Artur Mesquita Guimarães, colocou dois processos em Tribunal contra o Ministério de Educação porque os seus filhos, alunos de média de 5 e do Quadro de Honra, foram retidos dois anos devido a um Despacho assinado pelo Secretário de Estado da Educação, João Costa. O despacho, considerado pelos advogados como “ilegal e inconstitucional”, obriga os filhos de Artur a voltarem dois anos lectivos atrás, do 9º para o 7º ano, e do 7º para o 5º ano, argumentado-se no facto dos alunos não terem participado na nova disciplina de Cidadania e Desenvolvimento, da qual os pais, por objecção de Consciência, não autorizaram os filhos a participar. 
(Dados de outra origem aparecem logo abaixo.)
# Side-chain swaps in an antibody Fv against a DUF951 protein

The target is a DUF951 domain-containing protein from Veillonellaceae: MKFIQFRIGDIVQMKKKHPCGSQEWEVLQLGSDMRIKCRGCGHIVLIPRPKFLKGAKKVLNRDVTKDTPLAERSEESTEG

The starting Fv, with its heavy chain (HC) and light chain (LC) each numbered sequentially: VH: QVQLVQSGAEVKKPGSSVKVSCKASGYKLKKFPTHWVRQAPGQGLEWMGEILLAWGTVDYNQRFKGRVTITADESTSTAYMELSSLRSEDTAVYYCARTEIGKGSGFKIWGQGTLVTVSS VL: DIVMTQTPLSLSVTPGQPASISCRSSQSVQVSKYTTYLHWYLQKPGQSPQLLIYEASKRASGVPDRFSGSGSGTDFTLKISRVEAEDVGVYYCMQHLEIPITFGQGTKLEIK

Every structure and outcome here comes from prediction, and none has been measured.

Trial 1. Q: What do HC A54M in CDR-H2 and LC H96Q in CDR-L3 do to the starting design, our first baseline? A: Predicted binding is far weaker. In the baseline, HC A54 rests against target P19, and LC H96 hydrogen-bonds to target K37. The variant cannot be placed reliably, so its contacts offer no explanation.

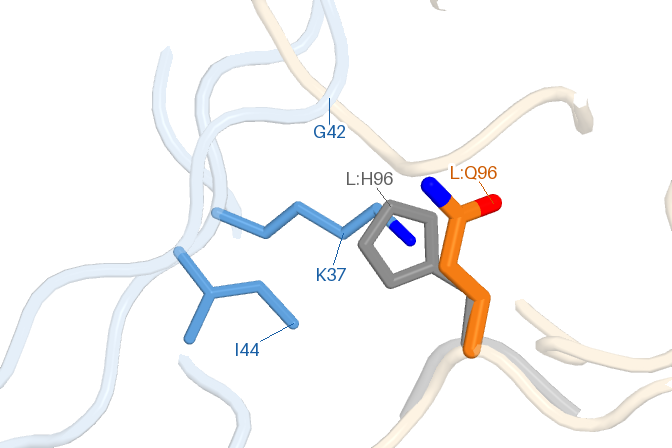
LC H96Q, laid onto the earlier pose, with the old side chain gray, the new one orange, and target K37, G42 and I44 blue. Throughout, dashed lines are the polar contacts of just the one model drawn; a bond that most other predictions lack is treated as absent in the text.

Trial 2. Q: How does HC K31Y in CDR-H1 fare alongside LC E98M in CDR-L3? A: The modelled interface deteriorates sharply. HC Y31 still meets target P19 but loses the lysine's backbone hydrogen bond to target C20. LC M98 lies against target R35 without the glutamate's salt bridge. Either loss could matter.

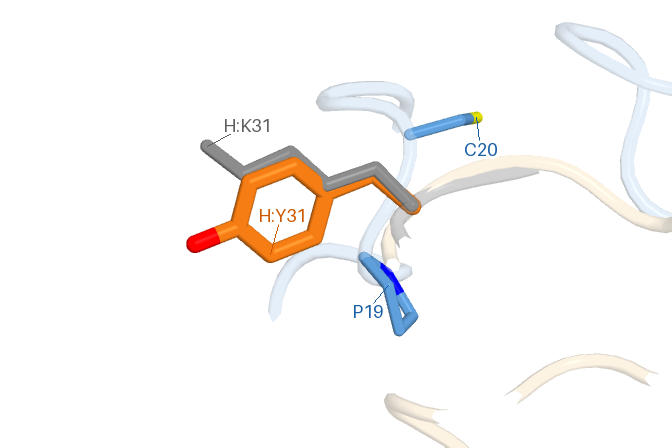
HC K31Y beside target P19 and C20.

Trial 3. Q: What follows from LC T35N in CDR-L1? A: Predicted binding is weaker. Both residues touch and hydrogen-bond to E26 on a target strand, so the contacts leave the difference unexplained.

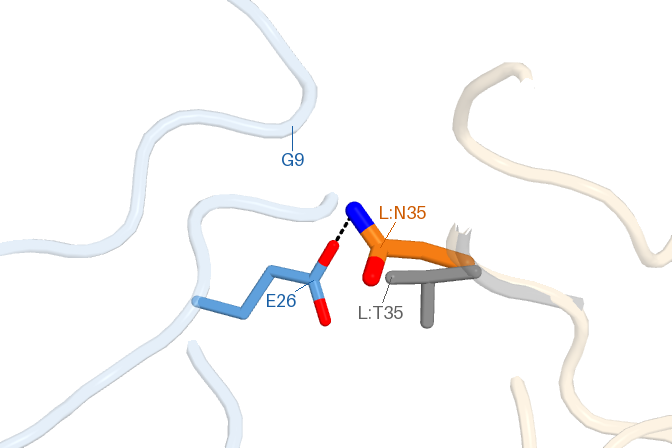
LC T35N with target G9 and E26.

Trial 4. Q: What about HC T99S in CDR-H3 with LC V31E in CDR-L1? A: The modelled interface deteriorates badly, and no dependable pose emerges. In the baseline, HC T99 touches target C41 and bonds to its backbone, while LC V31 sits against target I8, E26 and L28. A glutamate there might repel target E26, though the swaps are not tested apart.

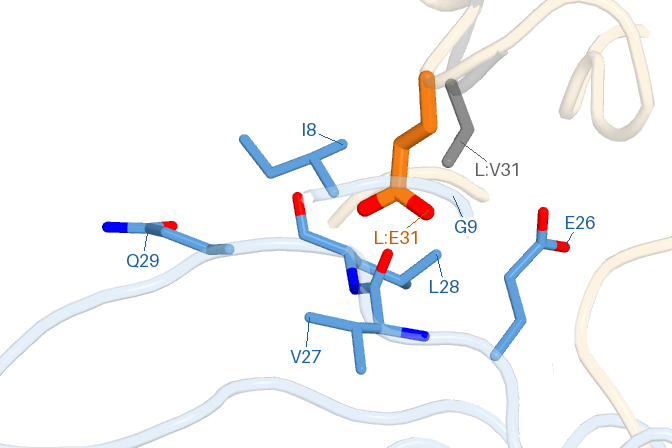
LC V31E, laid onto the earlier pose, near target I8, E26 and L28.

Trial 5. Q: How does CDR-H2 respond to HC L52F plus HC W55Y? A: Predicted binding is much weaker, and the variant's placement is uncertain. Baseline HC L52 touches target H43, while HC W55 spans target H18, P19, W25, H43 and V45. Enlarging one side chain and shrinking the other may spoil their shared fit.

O caso foi divulgado pela página Notícias Viriato, um site pretensamente informativo, mas na realidade dedicado à difusão de informação falsa e tendenciosa, ao serviço da agenda política da extrema-direita. Perante os factos truncados, a óbvia parcialidade do escriba e a ausência de contraditório, resisti até agora a escrever sobre o assunto. Mas como parece não estar a despertar o interesse da imprensa, exploro a informação disponível e deixo também a minha posição.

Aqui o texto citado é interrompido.